* Problem to solve
Search the listing below for the string "deal", then copy every line it appears in.

* Records to process
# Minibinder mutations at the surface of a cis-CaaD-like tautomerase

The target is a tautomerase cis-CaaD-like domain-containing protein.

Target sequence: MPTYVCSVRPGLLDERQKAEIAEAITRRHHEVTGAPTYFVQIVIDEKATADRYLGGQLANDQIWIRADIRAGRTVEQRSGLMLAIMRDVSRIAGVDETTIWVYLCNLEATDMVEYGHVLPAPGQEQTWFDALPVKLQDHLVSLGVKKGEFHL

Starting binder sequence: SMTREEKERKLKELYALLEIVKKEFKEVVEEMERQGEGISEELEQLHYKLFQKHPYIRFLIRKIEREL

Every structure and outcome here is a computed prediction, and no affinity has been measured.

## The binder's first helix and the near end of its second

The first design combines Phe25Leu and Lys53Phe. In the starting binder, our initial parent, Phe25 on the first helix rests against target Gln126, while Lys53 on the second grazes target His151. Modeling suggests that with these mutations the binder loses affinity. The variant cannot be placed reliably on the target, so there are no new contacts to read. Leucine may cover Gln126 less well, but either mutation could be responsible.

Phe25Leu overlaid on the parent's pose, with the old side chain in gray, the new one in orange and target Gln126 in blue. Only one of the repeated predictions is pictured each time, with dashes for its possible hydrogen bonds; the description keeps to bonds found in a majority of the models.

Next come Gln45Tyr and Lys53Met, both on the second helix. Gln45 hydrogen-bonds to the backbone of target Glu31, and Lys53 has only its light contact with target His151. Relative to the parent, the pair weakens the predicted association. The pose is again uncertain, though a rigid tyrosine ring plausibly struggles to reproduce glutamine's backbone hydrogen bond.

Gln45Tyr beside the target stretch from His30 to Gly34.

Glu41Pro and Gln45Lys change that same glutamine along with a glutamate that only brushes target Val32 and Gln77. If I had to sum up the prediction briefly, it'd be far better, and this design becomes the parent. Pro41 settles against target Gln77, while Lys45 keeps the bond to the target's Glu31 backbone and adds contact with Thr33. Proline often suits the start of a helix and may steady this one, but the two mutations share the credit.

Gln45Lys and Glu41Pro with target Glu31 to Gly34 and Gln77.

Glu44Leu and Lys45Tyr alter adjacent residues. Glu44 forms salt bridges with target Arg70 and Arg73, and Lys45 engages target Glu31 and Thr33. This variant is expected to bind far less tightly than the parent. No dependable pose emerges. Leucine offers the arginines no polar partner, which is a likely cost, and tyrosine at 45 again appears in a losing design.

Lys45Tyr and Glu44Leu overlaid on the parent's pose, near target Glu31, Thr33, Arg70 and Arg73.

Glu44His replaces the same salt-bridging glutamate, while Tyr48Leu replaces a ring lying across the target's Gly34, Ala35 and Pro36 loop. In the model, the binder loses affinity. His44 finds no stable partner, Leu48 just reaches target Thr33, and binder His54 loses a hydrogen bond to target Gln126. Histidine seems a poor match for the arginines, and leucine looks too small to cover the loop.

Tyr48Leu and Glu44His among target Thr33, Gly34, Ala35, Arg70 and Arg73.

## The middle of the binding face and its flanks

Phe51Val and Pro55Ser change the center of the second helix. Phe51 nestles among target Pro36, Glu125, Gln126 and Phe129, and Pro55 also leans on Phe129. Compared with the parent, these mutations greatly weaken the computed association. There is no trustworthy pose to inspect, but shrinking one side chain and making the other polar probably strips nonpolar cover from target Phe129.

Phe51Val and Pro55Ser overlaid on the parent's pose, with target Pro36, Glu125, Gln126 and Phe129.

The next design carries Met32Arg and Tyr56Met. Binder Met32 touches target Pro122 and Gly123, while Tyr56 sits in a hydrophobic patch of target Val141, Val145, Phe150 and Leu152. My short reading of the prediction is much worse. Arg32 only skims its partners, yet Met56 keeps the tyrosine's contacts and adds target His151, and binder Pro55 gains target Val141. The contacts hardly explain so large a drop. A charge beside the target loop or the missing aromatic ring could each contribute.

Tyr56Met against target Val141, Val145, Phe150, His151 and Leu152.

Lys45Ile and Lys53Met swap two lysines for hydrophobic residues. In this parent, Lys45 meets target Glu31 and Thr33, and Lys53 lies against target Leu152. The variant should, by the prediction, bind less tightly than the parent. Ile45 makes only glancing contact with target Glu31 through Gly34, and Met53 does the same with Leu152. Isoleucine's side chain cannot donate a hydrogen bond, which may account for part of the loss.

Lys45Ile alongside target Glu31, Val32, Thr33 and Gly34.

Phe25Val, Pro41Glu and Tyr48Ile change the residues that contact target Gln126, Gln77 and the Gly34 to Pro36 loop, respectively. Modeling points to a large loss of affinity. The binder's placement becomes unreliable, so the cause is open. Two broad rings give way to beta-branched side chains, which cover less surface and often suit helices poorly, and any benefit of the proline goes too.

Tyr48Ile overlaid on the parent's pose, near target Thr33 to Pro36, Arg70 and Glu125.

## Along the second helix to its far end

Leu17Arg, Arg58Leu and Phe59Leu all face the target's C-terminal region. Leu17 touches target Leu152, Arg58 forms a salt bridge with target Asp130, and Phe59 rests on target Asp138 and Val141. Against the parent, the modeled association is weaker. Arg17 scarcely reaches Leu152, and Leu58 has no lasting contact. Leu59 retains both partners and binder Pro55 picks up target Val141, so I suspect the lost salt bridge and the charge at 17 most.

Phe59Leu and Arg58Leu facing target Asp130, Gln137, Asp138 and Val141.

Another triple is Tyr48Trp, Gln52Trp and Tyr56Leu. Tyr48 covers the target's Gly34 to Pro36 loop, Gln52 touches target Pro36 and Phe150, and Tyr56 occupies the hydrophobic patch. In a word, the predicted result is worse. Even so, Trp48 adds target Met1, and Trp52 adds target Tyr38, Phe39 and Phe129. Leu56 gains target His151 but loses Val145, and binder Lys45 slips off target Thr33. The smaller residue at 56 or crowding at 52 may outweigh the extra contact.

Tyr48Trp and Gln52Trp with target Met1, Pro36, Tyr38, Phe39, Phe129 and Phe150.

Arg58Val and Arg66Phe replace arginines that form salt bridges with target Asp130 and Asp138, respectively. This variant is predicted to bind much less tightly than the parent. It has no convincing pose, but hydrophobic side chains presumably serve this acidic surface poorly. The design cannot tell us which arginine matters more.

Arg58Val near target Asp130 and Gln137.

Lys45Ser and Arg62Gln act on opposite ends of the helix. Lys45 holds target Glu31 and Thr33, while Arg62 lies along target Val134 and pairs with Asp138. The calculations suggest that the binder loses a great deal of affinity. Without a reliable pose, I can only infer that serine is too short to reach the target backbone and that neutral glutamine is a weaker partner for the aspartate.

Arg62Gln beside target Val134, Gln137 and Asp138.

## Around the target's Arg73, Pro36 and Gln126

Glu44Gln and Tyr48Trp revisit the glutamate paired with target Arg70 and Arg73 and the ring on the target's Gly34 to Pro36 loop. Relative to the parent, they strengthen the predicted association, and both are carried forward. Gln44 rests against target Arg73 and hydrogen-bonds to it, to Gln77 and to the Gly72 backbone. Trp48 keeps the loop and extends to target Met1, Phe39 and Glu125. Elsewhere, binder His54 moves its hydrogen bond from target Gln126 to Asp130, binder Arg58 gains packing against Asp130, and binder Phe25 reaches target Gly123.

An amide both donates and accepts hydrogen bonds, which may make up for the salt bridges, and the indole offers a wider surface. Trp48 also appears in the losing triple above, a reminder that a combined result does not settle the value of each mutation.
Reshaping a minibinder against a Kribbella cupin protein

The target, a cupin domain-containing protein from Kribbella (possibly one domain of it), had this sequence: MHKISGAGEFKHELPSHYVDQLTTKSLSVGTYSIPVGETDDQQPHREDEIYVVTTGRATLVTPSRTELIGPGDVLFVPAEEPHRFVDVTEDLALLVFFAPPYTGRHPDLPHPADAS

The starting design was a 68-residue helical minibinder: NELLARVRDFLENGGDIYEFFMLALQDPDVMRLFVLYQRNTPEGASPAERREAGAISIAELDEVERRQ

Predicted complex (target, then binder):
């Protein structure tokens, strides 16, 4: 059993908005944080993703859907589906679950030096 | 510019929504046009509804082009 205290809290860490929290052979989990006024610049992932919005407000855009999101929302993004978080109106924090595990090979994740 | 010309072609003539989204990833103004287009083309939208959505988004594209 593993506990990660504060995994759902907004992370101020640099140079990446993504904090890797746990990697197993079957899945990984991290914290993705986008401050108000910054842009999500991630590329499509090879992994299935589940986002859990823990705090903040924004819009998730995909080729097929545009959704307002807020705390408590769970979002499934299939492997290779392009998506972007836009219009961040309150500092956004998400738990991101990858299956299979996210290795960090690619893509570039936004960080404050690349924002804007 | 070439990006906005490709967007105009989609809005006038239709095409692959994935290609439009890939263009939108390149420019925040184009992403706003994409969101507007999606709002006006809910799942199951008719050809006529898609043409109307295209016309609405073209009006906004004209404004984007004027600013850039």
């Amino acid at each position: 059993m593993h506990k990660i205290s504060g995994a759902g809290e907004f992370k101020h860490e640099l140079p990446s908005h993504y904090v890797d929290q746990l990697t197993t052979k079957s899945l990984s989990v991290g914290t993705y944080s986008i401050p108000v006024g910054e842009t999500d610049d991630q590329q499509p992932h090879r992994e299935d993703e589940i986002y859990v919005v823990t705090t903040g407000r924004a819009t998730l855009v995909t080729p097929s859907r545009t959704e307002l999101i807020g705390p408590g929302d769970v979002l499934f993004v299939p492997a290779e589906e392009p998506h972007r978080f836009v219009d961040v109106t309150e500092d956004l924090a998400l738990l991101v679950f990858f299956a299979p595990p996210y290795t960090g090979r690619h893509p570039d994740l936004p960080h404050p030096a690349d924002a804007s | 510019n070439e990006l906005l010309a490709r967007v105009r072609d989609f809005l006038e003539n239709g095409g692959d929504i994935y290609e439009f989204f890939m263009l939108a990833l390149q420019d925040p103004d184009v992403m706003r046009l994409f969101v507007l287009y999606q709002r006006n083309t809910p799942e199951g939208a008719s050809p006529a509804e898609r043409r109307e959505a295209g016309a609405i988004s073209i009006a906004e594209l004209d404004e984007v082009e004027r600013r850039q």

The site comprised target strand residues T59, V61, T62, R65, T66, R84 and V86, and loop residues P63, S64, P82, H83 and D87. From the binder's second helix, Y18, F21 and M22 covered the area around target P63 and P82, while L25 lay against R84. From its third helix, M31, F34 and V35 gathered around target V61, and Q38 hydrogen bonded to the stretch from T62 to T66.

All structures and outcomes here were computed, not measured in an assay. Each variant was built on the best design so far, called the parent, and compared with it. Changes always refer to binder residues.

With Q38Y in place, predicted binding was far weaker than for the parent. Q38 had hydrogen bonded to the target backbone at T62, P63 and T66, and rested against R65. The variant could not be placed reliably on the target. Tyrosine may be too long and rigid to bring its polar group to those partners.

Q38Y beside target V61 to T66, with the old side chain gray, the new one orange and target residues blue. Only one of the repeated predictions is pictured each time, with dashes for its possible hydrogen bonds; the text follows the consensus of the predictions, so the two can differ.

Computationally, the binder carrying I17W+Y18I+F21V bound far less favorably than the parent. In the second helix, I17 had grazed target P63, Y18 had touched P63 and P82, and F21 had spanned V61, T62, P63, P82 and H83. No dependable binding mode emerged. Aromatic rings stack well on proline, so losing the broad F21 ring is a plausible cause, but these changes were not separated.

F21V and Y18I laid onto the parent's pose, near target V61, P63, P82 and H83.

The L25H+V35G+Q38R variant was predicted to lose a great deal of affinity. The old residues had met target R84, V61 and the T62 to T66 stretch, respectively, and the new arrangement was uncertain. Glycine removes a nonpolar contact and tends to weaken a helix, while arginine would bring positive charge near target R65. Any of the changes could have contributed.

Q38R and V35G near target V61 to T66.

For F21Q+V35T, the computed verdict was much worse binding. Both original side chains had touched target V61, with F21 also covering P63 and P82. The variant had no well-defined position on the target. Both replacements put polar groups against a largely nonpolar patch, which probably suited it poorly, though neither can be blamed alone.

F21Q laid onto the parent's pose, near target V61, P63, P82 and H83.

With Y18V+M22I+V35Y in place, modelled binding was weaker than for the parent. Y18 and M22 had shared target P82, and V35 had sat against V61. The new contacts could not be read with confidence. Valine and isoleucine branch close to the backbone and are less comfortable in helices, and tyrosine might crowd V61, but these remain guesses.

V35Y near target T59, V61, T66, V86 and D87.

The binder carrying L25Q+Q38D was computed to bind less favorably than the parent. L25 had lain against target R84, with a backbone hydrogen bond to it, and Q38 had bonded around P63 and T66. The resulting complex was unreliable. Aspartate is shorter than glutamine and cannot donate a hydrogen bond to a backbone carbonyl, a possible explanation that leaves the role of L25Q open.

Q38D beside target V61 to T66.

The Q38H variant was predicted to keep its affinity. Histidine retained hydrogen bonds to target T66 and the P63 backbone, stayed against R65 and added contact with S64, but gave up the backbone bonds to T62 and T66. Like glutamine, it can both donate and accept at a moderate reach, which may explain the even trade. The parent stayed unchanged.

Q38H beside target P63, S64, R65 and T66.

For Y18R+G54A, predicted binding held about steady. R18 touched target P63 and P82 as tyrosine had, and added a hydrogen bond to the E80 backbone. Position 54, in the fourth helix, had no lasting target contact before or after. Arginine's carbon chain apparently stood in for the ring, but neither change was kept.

* Reply
Lys45Ser and Arg62Gln act on opposite ends of the helix. Lys45 holds target Glu31 and Thr33, while Arg62 lies along target Val134 and pairs with Asp138. The calculations suggest that the binder loses a great deal of affinity. Without a reliable pose, I can only infer that serine is too short to reach the target backbone and that neutral glutamine is a weaker partner for the aspartate.
The L25H+V35G+Q38R variant was predicted to lose a great deal of affinity. The old residues had met target R84, V61 and the T62 to T66 stretch, respectively, and the new arrangement was uncertain. Glycine removes a nonpolar contact and tends to weaken a helix, while arginine would bring positive charge near target R65. Any of the changes could have contributed.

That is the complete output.